**ABOUT THIS EXERCISE**
In the data below, give the number of lines that contain the word "family". Nothing else is needed.

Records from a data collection

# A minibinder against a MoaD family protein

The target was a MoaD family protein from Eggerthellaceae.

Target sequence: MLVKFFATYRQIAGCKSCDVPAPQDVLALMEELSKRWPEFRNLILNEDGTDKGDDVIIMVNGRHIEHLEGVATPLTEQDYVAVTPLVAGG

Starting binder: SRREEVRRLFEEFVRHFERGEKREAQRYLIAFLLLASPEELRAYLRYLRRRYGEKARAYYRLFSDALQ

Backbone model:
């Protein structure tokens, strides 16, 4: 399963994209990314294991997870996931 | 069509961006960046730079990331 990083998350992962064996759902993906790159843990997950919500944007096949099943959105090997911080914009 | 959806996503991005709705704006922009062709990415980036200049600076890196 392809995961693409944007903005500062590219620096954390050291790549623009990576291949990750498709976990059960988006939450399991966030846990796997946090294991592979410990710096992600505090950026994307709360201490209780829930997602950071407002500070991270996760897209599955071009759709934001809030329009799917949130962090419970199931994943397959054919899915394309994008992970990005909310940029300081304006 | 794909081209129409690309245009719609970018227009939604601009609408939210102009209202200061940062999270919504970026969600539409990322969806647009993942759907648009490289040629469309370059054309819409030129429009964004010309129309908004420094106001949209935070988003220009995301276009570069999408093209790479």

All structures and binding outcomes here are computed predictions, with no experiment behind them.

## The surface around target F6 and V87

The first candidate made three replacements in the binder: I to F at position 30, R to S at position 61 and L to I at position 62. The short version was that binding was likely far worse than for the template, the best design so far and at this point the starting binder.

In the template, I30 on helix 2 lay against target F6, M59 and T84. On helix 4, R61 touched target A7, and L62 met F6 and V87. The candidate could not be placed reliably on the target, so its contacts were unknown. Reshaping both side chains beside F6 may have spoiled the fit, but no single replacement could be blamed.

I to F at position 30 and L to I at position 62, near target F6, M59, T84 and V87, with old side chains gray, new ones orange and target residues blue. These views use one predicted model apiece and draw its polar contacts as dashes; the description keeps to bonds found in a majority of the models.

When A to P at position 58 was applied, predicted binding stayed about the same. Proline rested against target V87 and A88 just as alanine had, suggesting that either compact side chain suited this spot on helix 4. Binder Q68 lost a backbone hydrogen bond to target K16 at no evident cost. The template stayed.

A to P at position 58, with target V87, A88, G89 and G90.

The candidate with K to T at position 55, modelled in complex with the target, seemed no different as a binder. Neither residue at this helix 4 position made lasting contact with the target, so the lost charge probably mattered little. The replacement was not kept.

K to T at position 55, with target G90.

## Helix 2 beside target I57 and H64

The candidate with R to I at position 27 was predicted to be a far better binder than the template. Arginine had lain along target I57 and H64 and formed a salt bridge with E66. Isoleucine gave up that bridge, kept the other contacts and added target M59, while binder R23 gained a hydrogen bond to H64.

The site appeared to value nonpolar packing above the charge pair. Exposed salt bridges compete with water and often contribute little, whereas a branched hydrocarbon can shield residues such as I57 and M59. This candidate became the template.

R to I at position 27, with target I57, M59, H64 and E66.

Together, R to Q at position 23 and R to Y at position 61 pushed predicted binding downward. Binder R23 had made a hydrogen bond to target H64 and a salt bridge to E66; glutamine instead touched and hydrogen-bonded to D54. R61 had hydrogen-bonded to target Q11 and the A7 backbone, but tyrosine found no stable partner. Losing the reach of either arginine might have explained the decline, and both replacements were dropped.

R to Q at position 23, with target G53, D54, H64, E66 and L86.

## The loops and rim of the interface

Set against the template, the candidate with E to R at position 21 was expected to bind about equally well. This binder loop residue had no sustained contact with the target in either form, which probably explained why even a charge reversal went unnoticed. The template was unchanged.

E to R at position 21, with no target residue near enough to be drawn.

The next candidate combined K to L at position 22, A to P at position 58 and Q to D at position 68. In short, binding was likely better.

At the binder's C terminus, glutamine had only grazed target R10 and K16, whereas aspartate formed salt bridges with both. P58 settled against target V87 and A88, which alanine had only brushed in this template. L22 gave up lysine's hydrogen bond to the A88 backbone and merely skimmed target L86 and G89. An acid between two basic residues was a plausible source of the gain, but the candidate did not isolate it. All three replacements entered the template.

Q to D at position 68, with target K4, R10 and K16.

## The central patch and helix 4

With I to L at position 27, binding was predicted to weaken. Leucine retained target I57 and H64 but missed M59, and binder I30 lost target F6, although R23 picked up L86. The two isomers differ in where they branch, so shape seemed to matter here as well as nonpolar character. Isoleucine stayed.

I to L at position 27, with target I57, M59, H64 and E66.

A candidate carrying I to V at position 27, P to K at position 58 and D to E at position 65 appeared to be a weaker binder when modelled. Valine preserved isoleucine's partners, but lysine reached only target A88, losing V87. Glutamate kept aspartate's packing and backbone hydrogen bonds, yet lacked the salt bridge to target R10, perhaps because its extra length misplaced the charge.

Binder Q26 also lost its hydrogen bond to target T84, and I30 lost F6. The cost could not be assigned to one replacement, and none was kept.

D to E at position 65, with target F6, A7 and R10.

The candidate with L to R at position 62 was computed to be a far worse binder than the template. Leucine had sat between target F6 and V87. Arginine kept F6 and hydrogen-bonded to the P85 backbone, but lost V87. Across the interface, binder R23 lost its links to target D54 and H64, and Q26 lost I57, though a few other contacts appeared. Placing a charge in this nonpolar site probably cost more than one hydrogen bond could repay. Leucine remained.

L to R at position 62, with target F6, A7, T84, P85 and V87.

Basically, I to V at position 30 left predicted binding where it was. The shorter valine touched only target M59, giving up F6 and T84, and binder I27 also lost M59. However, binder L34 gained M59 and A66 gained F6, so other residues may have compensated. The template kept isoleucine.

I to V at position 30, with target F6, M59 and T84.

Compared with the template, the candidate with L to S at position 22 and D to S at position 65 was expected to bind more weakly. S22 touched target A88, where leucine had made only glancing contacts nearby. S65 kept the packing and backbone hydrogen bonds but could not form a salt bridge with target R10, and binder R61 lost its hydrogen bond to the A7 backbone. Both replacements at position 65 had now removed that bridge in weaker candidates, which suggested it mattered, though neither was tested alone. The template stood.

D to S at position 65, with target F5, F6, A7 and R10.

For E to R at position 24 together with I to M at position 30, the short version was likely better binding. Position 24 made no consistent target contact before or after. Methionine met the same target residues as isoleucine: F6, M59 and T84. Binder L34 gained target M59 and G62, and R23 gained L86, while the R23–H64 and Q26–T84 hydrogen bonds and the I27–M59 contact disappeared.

**COMPLETED EXERCISE**
2